İki yeni terminal binası, mümkün olduğunca şeffaf olacak şekilde tasarlanmış ve binanın içinden diğer tarafa doğrudan görüşe izin veriyor. Binalar arasındaki avlular, yerel bitki türleriyle yoğun bir şekilde bitkilendirilmiş ve güvenlik alanının her iki tarafında sık bir orman görünümü verilmiş.

İlk aşamada güvenlik süreci sorunsuz olacak şekilde tasarlanmış. Vertiport erişiminin yanı sıra iş ve VIP salonları birinci katta yer alıyor, böylece güvenlik alanında seviye değişikliği veya opak bariyerler bulunmuyor. Bu da yolcuların hedefi olan havaalanının her zaman görünür olduğu anlamına geliyor. Binanın her iki tarafındaki doğa manzarasıyla birlikte bu durum, yolcuların havalimanındaki yolculuklarında yaşadıkları stresi en aza indirmeye yardımcı oluyor.

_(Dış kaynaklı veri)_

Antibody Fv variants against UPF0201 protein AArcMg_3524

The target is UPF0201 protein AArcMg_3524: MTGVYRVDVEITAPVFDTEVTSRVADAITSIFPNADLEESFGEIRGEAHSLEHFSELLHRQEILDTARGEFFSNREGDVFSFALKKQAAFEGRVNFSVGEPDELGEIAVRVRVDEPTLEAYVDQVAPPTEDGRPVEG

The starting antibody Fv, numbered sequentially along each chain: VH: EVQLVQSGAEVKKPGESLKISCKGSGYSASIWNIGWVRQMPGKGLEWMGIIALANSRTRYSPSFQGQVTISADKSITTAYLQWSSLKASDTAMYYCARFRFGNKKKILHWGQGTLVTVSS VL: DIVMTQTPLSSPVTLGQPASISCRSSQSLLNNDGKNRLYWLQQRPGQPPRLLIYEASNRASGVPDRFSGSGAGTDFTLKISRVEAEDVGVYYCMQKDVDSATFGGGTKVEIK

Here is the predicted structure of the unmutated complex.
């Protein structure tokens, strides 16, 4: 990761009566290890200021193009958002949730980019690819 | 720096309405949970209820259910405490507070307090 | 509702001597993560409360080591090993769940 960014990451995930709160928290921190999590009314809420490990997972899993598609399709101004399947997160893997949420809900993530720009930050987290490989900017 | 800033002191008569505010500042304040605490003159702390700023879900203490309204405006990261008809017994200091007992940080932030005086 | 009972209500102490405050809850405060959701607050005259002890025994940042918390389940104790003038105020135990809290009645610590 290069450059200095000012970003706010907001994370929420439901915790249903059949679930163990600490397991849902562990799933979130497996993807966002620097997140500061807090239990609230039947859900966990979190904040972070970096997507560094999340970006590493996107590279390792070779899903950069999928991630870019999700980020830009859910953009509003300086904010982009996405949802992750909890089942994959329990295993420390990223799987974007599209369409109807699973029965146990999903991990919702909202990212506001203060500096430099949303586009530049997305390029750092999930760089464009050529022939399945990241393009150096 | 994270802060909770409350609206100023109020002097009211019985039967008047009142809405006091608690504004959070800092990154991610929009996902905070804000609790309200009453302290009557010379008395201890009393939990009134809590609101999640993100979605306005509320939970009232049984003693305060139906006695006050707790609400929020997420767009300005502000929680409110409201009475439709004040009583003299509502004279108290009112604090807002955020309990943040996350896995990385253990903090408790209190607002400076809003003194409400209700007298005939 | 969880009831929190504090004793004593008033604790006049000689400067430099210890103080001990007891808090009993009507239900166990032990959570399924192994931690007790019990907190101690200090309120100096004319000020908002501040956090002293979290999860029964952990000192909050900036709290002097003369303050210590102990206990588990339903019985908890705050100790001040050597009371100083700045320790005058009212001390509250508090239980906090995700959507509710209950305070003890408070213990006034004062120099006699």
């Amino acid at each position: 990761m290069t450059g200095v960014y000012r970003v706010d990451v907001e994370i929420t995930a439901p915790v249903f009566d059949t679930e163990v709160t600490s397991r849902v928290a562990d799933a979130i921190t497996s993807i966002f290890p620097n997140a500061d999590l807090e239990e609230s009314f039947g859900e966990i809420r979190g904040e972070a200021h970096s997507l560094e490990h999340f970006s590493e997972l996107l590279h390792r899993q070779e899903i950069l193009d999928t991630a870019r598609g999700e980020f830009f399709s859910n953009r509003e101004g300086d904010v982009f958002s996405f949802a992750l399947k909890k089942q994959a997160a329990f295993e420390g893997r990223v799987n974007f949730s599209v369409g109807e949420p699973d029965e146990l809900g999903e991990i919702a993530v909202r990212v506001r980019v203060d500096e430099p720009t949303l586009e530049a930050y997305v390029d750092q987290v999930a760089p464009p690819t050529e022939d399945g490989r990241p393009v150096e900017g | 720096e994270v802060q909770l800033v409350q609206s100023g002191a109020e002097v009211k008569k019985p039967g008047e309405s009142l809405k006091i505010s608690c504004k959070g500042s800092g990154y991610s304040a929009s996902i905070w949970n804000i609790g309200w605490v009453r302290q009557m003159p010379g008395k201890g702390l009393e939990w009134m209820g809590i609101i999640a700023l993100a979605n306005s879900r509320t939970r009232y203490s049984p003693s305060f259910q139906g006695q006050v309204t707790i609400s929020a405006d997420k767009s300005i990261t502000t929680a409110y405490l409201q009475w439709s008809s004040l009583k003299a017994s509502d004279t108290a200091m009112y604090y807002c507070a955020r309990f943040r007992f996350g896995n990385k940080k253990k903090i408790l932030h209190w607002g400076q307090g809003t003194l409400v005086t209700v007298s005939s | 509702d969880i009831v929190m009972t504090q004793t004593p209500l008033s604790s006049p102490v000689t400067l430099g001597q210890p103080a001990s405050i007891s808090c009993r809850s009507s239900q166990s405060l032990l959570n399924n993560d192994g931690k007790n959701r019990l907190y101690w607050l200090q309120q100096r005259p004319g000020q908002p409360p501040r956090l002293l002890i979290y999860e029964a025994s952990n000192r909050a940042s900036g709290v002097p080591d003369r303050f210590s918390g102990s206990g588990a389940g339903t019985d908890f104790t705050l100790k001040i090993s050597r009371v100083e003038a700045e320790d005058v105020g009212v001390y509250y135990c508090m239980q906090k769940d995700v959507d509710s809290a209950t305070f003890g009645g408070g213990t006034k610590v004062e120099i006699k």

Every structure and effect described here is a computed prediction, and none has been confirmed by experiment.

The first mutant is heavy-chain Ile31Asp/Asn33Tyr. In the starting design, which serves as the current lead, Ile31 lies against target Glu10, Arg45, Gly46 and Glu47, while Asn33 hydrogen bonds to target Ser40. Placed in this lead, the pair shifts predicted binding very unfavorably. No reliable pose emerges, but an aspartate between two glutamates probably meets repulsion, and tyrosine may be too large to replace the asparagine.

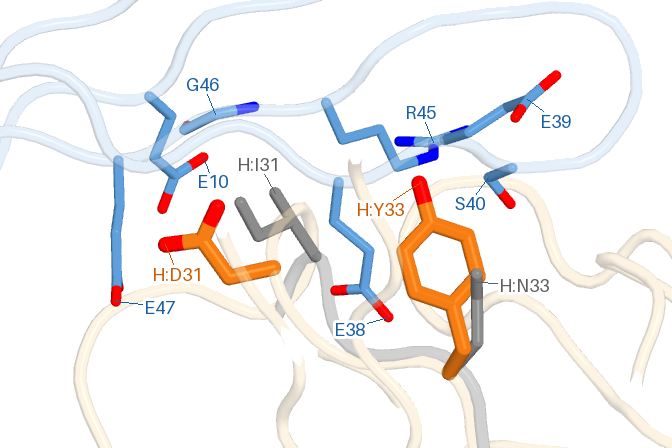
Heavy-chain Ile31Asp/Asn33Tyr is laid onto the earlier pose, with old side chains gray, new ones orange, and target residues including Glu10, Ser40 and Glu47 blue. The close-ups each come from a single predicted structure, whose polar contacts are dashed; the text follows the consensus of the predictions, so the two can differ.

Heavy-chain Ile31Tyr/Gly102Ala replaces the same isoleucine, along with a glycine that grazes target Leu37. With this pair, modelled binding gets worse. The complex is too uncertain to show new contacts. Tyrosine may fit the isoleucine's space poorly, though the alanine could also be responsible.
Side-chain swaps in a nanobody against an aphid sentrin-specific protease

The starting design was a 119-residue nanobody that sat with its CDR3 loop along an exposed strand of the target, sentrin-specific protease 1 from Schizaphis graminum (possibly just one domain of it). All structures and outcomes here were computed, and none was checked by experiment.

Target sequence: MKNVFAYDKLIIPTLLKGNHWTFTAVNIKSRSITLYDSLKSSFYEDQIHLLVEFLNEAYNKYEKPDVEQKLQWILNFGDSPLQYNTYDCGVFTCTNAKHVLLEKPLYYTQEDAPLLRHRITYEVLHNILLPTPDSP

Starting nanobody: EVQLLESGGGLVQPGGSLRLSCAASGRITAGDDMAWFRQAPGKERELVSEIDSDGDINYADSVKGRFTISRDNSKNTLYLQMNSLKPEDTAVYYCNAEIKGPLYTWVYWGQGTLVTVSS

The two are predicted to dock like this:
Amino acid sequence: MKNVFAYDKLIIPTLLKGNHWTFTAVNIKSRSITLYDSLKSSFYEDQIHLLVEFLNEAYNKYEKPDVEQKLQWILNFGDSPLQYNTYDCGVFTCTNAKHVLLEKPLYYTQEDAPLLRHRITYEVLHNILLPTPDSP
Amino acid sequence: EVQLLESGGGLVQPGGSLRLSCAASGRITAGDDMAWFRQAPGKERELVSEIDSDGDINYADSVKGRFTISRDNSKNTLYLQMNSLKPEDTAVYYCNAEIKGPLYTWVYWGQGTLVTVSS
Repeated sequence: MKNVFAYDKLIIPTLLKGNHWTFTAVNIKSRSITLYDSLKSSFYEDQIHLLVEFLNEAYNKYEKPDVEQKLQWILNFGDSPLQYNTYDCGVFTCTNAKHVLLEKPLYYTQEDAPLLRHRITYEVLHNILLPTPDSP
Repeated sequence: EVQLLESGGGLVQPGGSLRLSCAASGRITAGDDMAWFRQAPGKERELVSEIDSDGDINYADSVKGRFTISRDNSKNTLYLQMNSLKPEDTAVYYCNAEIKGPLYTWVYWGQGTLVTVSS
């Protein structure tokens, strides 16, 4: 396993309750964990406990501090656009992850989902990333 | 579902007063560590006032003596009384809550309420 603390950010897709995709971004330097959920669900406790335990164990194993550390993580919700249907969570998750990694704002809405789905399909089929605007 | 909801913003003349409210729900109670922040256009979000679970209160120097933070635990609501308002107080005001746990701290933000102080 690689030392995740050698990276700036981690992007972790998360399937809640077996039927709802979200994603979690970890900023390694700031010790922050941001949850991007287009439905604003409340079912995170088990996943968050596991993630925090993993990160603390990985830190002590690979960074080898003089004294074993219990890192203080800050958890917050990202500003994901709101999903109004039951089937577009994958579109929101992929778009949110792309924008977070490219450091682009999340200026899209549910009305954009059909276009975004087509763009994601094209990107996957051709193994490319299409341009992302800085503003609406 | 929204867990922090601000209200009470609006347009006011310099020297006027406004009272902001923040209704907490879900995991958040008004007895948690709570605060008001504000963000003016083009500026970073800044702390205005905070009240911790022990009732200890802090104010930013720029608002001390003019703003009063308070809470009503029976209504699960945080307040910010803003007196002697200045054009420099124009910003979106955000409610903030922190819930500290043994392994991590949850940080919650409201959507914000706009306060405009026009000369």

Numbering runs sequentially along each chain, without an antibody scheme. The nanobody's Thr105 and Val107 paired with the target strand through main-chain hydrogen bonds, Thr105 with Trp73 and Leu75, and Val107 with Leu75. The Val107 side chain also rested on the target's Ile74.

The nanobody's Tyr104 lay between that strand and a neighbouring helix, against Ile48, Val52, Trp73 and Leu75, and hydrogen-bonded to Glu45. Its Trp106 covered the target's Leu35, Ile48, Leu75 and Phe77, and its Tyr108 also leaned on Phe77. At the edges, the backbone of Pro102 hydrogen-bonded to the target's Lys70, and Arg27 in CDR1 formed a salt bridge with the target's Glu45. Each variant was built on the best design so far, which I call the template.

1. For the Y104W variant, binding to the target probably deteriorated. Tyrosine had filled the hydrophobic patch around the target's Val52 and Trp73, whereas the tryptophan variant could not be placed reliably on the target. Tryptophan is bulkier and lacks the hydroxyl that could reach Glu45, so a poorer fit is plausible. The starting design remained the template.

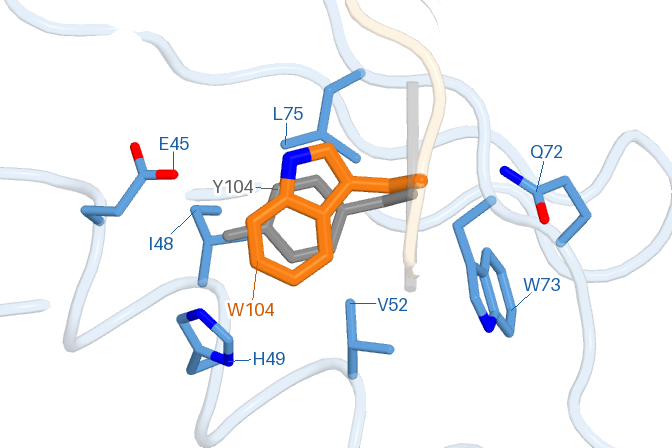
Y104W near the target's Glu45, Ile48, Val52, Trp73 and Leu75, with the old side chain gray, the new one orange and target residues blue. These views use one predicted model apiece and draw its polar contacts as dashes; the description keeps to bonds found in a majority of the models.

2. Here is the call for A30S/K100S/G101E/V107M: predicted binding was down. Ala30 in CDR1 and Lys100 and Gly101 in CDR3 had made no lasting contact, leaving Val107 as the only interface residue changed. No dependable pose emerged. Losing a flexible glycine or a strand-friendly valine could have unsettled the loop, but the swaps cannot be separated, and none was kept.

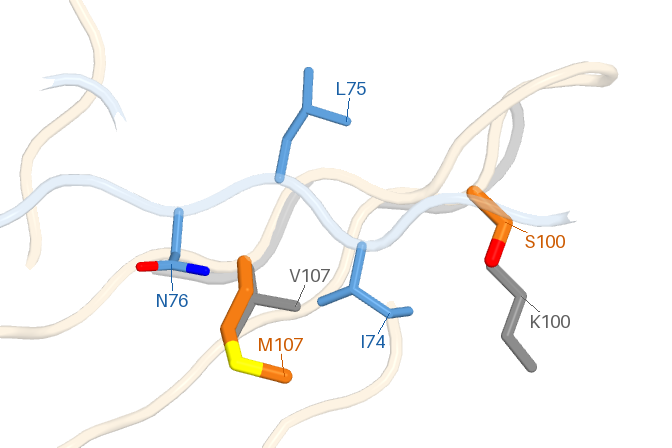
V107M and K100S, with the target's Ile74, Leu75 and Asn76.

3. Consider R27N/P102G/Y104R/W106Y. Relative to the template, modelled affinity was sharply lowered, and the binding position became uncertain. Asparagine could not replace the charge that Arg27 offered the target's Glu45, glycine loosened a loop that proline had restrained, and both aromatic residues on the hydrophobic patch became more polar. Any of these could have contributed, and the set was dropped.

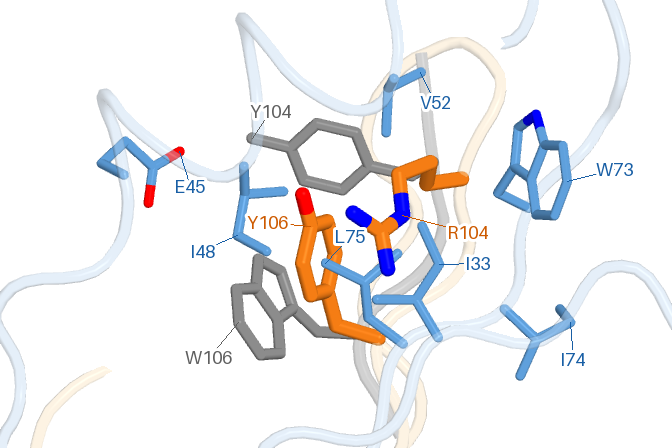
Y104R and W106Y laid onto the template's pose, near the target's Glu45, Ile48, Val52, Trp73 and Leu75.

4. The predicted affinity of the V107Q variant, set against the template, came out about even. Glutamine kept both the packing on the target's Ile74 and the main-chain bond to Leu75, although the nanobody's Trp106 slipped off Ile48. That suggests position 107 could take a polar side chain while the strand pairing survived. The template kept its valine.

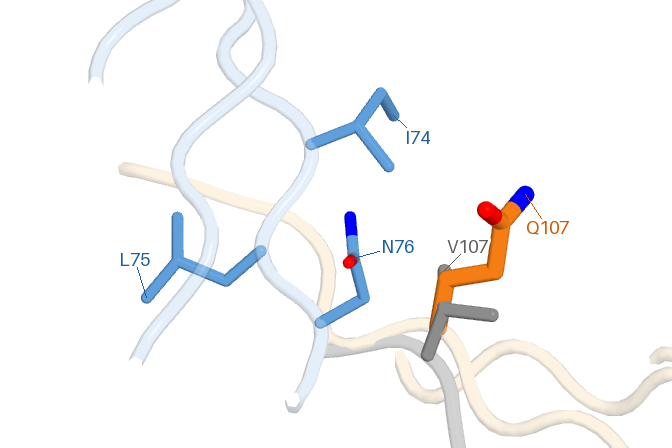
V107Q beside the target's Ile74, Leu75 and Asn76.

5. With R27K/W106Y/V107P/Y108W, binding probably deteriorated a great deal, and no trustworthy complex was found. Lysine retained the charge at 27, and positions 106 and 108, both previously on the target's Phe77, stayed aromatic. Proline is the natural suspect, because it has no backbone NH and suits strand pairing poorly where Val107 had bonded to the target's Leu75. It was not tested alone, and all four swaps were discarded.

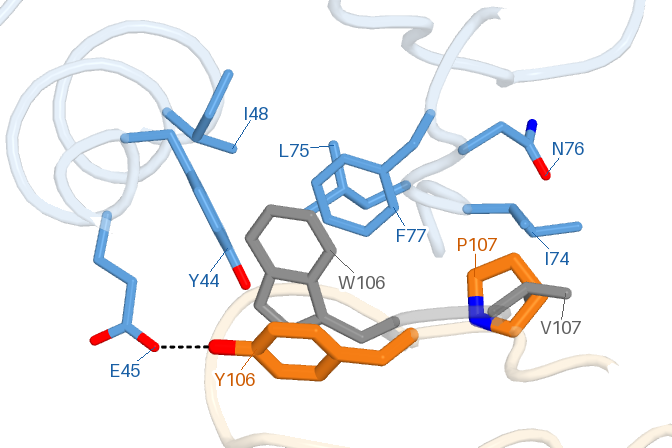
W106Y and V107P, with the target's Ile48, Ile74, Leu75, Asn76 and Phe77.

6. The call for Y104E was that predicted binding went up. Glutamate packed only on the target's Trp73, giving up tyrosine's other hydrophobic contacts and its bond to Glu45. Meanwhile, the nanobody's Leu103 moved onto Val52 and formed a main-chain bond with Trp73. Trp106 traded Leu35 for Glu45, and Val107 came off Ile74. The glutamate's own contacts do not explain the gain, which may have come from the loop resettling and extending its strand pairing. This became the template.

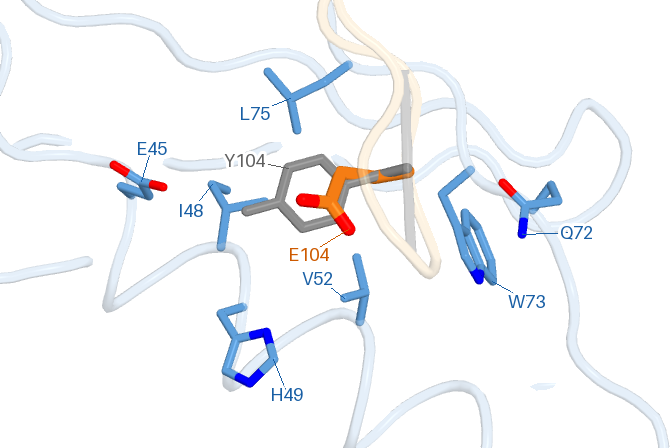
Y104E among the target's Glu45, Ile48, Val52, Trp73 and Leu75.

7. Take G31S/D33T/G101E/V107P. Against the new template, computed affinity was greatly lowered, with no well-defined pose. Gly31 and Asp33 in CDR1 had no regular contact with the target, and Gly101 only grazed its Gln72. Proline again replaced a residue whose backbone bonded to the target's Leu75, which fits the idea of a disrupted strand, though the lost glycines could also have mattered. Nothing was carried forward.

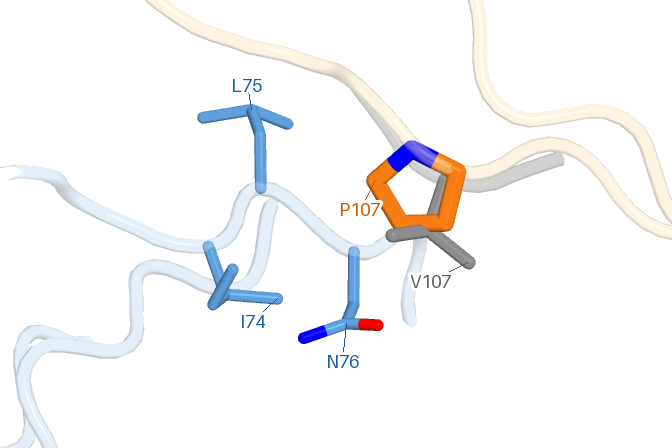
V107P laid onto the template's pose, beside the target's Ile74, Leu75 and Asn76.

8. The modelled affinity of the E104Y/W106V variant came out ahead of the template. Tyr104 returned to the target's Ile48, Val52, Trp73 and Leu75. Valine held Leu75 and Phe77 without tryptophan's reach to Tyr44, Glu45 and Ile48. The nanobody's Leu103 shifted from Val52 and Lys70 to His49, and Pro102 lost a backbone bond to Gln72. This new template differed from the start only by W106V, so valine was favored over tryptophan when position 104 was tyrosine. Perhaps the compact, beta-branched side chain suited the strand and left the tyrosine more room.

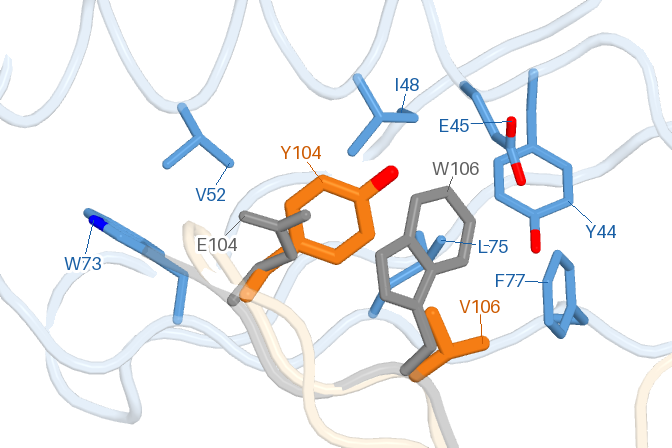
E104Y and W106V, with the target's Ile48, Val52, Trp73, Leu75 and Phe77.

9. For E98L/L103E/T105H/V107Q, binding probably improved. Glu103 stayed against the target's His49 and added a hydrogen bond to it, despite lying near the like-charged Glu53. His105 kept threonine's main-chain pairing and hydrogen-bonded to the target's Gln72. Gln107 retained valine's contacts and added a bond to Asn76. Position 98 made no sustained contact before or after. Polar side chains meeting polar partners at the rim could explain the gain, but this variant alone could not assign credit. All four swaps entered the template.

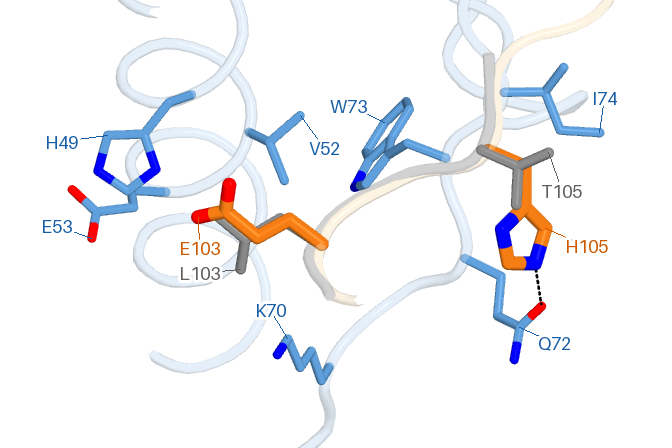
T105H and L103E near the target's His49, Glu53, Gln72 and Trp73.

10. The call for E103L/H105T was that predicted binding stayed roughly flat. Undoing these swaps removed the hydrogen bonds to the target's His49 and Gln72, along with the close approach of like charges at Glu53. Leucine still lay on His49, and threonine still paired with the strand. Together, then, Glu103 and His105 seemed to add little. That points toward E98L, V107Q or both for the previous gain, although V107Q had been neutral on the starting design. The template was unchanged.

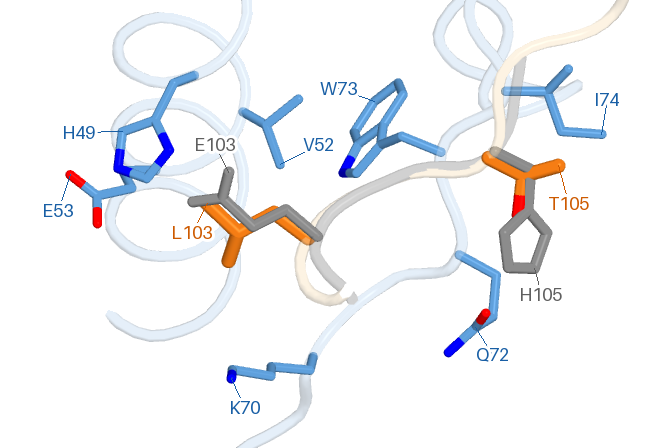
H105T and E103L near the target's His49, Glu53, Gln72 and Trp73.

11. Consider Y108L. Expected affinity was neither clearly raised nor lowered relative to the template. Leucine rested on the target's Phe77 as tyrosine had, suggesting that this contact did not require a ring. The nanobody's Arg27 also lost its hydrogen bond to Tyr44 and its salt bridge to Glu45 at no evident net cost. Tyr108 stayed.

İkinci aşama bina, benzer büyüklükte ve aynı yapısal prensiple güvenlik genişletmesinin ‘ikizi’ olarak önerilmiş. Tasarım ekibi, bu binanın havaalanına doğrudan cephesinin, havaalanı genişlemeye devam ettikçe gelecekte son derece değerli olacağını düşünmüş. Basit ve esnek bir yerleşim planıyla, bu bina alanı gelecekte kolayca havalimanının işlem alanlarının bir parçasına dönüştürülebilir, böylece maliyetli ve sürdürülemez bir yeniden inşa sürecinden kaçınılabilir.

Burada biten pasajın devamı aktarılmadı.